▸ REQUIREMENT
Within the entries below, the lines from the one with "Initially, the binder's" through the one with "## 1. D31R and L84F" are to be set down exactly, both ends kept.

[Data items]
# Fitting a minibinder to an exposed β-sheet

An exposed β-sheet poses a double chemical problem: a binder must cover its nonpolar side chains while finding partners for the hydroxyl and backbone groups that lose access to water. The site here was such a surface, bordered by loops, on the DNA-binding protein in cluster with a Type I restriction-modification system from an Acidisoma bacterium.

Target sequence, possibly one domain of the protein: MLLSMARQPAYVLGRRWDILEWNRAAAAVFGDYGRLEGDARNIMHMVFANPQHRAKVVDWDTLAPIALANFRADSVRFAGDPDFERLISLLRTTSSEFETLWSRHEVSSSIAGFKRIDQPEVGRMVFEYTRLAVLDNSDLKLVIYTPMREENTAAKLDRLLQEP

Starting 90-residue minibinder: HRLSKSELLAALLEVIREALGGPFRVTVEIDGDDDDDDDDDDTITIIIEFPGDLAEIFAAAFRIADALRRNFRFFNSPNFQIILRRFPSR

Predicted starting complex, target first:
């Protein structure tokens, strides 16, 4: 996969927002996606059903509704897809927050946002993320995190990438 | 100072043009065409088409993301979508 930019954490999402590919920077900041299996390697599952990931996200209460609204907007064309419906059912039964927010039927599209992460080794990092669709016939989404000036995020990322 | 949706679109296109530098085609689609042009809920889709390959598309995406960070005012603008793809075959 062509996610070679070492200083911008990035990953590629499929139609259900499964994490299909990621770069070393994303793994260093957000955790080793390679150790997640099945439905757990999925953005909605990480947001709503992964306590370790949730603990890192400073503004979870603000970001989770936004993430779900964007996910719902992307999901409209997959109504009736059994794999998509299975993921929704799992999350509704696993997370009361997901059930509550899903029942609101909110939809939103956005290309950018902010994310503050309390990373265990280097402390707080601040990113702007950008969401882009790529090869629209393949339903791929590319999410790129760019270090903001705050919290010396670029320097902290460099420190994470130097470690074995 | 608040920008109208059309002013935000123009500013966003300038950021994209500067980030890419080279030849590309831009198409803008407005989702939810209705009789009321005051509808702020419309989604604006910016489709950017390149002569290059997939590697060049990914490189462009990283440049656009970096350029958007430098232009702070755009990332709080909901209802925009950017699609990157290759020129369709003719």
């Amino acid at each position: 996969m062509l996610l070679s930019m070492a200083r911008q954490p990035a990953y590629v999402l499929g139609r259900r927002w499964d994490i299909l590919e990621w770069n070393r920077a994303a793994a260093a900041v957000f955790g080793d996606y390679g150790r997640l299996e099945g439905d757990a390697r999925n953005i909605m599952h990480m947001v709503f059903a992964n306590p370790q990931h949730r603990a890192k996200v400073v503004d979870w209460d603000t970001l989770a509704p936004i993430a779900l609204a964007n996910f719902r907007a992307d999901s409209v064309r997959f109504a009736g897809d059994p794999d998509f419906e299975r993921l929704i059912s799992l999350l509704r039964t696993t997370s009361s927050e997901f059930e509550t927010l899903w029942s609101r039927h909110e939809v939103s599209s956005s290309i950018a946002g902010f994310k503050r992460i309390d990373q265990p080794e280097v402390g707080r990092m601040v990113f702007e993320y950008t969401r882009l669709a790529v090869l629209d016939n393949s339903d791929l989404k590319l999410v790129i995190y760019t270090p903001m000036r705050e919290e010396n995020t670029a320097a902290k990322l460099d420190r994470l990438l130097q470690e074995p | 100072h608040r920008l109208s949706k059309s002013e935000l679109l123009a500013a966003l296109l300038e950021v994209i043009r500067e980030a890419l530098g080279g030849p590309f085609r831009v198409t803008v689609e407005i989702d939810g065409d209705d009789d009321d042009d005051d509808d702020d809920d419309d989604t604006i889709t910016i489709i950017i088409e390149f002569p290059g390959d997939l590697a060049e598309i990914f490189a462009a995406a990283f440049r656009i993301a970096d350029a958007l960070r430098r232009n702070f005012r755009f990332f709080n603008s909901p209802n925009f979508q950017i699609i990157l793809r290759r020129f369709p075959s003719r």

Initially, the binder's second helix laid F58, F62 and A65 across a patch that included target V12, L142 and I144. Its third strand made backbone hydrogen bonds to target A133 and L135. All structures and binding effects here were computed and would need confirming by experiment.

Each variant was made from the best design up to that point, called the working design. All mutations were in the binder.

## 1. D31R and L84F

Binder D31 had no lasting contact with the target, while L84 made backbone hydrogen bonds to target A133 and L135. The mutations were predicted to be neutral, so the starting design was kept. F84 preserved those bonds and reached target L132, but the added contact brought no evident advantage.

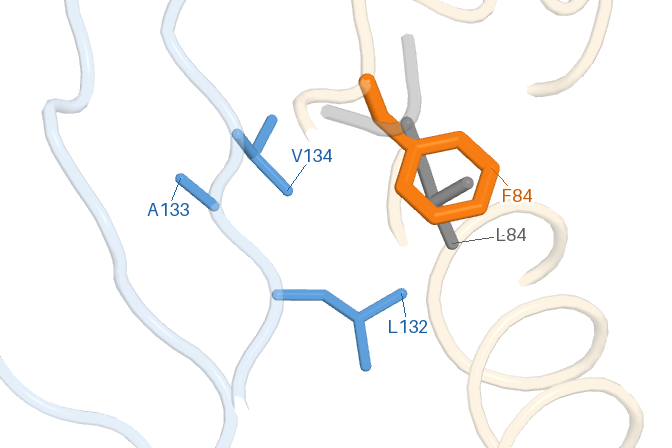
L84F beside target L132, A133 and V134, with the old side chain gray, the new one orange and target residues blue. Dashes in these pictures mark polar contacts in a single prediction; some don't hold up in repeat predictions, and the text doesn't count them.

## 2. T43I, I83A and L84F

▸ TASK SOLUTION
Initially, the binder's second helix laid F58, F62 and A65 across a patch that included target V12, L142 and I144. Its third strand made backbone hydrogen bonds to target A133 and L135. All structures and binding effects here were computed and would need confirming by experiment.

Each variant was made from the best design up to that point, called the working design. All mutations were in the binder.

## 1. D31R and L84F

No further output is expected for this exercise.